Serrah Russell, an artist not previously known to this writer, displays incredibly mature work with her manipulated grayscale photographs and collages. Russell's piece "I Forgot Not To Remember You" is excellent in its non-chalant appropriation of an image of Audrey Hepburn apparently getting kissed on the cheek. By erasing the faces of both, the image becomes awkward, neutered, and mechanical. Mirroring this neutering of the female body is the piece "Censored for your viewing Pleasure", an image of a kneeling naked woman, whose backside is blurred and covered with a patterned of geometric leaf shapes. Russell's pieces and their titles all work under the auspices of feminist art and ideas of "the gaze," the gendered male reference through art history, where a women is traditionally looked at, while the men are looking. Russell's pieces, like Barbara Kruger, invert this gaze, and she directly connects to the viewer with titles that address them.

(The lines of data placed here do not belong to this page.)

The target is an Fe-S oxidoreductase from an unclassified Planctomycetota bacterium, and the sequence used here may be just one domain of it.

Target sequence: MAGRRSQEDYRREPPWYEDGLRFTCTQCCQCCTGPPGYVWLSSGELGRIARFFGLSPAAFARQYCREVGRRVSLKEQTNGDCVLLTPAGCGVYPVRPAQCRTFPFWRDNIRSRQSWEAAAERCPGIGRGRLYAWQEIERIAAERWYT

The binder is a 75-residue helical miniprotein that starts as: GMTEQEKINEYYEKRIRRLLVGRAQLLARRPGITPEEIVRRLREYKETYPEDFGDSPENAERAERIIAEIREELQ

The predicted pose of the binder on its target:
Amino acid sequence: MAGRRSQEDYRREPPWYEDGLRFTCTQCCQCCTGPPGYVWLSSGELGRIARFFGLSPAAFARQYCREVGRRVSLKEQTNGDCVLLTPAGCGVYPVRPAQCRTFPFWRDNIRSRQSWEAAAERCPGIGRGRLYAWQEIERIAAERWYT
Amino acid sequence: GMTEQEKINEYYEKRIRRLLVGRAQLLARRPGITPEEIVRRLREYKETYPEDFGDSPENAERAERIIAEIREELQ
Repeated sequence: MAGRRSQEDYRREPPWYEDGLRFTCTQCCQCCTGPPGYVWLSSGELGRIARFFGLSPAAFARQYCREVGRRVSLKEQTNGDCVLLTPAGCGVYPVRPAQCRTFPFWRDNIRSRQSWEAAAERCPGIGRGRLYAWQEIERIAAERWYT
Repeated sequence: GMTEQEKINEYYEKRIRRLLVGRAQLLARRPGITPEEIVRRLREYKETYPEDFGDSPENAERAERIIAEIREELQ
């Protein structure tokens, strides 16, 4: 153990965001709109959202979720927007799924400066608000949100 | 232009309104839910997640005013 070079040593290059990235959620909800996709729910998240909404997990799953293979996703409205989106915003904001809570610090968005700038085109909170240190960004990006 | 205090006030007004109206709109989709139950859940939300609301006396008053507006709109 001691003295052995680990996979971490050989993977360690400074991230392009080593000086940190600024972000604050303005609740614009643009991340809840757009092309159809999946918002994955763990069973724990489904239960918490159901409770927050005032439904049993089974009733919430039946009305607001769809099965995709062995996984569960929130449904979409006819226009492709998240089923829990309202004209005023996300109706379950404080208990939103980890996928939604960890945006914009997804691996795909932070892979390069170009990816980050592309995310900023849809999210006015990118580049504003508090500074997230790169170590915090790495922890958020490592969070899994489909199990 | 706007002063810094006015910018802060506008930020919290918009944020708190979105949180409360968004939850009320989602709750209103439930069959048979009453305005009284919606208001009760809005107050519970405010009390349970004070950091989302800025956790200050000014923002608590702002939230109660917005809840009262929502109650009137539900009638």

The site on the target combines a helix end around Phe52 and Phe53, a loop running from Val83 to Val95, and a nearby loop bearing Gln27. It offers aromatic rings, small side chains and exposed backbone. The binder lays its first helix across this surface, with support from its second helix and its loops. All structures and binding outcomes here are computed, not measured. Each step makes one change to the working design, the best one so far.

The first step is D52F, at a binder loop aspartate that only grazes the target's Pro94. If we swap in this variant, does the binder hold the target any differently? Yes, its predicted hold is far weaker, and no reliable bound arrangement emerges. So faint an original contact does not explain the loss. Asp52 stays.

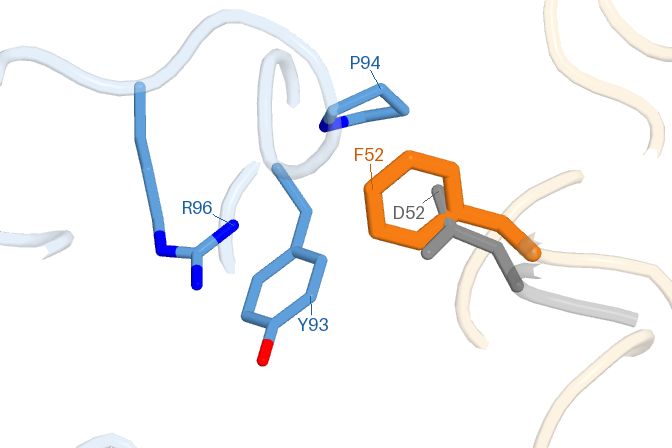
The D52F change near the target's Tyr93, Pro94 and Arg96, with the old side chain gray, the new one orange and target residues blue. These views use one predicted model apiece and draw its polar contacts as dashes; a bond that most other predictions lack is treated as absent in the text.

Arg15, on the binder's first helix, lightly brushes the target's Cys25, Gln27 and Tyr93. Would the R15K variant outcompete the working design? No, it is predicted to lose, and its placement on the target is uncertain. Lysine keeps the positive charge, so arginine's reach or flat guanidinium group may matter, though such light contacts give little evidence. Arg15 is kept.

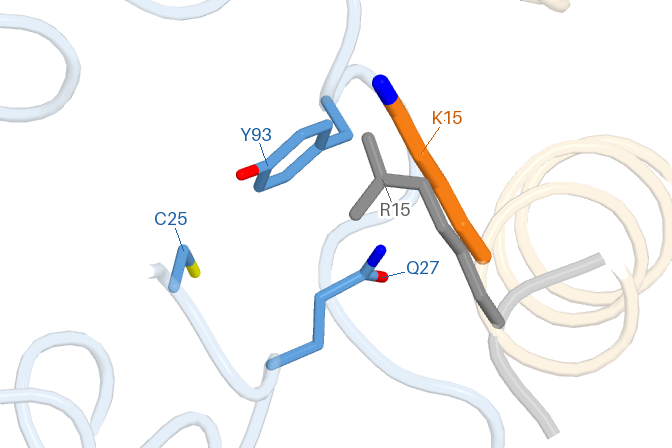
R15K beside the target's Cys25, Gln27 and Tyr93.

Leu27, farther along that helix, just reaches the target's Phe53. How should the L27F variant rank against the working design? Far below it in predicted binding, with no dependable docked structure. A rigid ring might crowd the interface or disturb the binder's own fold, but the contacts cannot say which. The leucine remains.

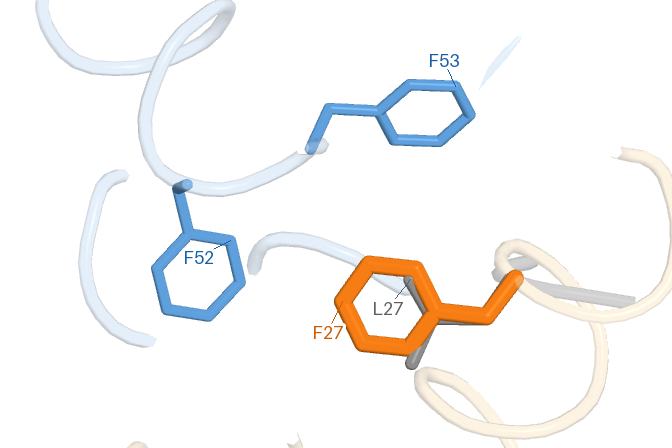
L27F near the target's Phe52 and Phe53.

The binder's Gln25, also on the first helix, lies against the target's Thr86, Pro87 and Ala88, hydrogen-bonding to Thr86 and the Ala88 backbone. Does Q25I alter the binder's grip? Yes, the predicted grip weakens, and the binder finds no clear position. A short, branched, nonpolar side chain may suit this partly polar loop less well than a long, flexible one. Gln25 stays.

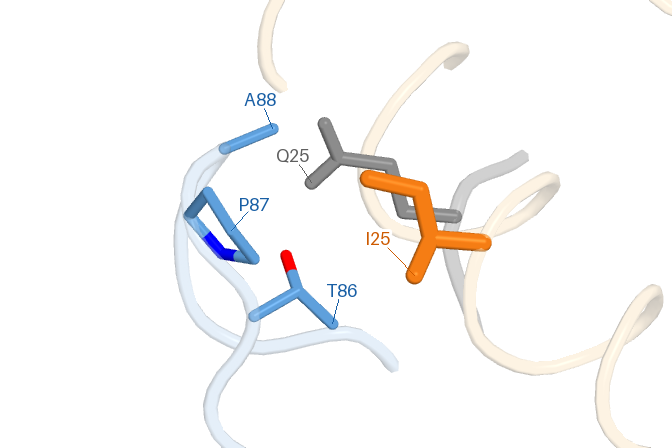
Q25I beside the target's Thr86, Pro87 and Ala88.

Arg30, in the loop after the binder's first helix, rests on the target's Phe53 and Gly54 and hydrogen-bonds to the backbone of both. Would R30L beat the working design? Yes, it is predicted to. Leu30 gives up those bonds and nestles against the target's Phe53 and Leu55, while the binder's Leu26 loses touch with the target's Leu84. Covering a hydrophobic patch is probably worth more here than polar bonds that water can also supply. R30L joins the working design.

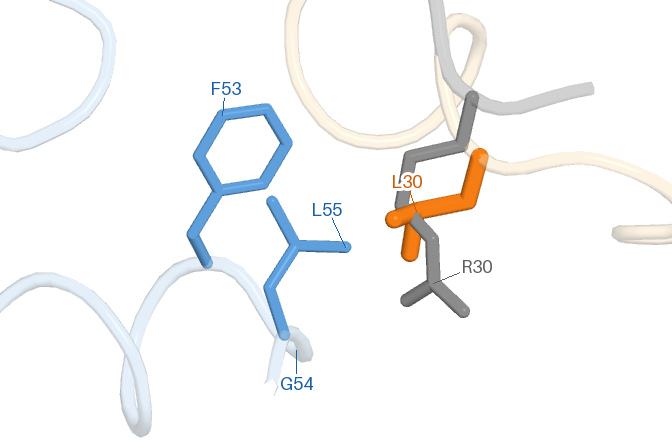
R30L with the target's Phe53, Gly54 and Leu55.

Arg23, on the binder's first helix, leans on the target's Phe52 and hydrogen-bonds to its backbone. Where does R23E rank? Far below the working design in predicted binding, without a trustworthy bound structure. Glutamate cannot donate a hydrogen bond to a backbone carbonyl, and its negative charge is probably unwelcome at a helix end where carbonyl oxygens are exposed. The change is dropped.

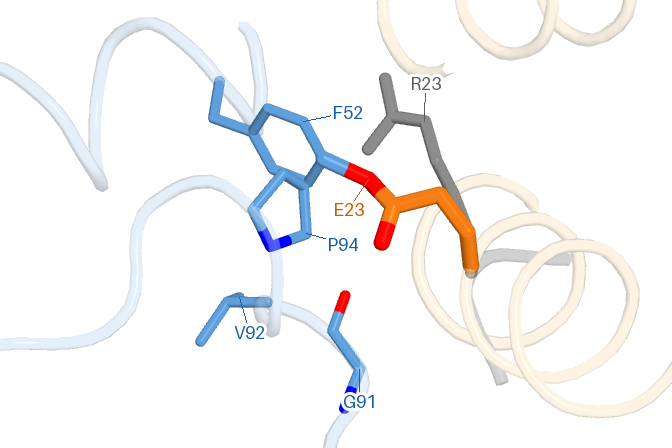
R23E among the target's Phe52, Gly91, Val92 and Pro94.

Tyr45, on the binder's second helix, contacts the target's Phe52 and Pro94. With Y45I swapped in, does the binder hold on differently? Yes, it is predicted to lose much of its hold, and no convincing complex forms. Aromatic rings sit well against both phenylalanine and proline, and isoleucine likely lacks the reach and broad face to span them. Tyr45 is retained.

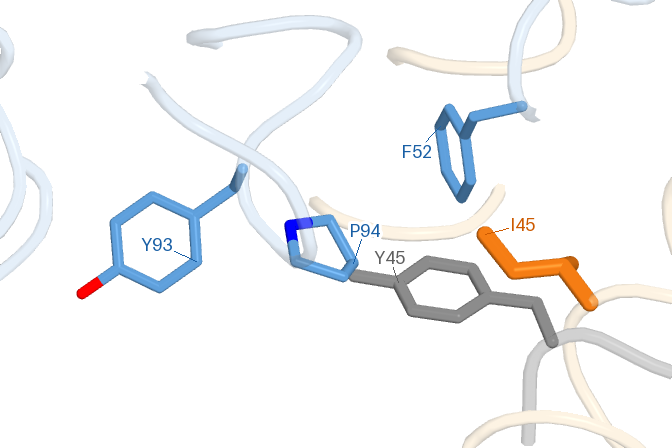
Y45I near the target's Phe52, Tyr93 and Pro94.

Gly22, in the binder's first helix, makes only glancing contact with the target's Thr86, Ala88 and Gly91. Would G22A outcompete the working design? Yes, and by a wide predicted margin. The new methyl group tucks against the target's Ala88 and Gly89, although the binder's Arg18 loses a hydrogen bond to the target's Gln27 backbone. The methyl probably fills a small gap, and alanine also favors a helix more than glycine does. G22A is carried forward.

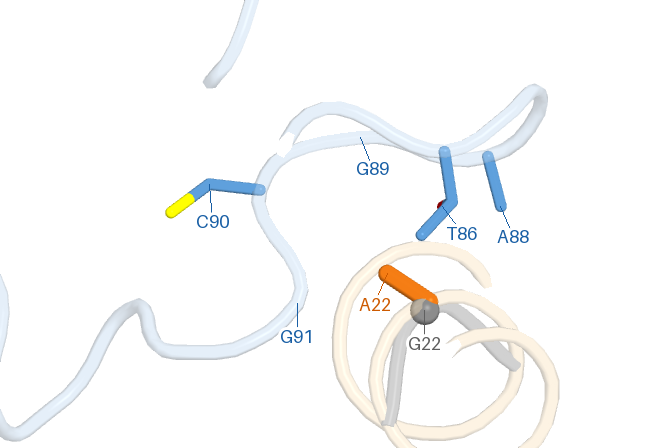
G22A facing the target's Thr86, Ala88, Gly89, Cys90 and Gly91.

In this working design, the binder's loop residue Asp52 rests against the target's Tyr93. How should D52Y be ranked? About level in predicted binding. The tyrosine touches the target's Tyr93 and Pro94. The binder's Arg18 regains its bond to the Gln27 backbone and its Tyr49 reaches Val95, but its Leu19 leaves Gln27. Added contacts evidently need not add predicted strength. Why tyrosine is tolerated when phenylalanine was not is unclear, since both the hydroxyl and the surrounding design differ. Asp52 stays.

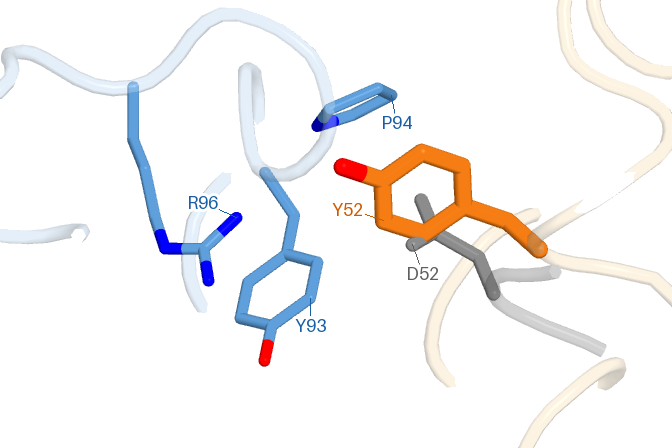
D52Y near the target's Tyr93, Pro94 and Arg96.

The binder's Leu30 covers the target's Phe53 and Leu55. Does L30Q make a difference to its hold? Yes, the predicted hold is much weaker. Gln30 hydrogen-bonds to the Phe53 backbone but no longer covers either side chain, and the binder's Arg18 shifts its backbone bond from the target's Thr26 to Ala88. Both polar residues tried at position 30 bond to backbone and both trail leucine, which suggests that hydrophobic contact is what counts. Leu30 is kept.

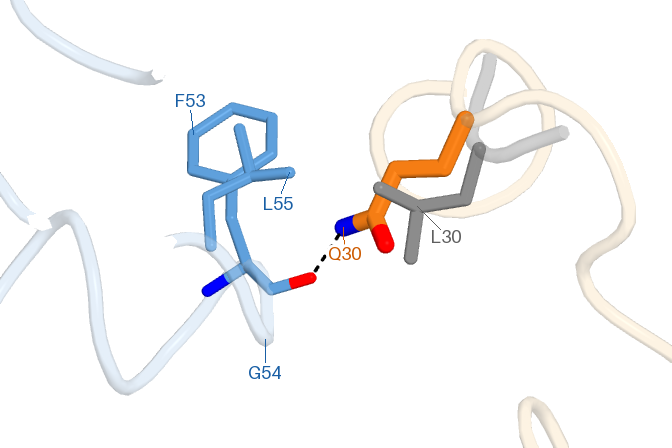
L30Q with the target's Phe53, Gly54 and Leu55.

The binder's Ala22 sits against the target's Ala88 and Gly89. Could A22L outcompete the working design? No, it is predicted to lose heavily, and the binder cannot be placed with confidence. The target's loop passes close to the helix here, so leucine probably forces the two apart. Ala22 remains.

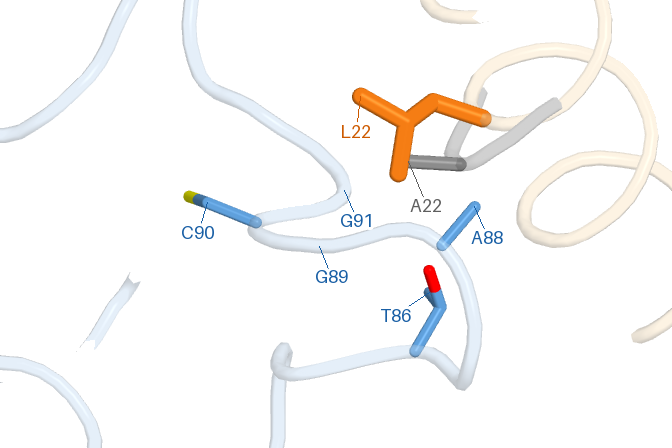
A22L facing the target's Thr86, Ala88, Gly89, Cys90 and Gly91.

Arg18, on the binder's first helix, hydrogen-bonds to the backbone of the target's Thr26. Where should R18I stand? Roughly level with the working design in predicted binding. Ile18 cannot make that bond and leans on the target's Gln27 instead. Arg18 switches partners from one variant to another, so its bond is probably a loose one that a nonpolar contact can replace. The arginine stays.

Last, but certainly not least, Bethany Schlegel, another artist who is new at least to this writer, is so generous to exhibit the beautiful piece "Thirty Eight Self Portraits." Schlegel's artist statement, "My work reflects on being a woman, whether it be introspective and an obsession with self image, or socially, in the way we interact with others", is a perfect description of this piece that takes identity, fashion, and interaction into a highly conceptual realm. This piece, formally, has extreme range from the delicate figure drawings which make up each incarnation of "the woman," to the perfectly cold and minimal gridding of the characters, the whiting out of faces and other signs of different bodies, and the very confined palette. All of this places the importance on the hair style, type of clothing, and displaying or posing which each body exhibits.

Succeeding in its mission, Motherlode creating an significant collection of women artists, whose work has much to say about being a woman, but even more to say about the general human condition and speaks volumes about art history and the art world itself. With all of these great pieces of art collected into one show, "Big Ideas in Small Packages" is sure to be an exhibition not to miss.

Also don't forget to check out "Birds and Bees", an exhibition of Katie Moore and Ashley Sharp, two other local female artists with great work. "Birds and Bees" will open at Pint N Slice downtown, which opens August 22nd from 7-9pm, and will be up until September 28th.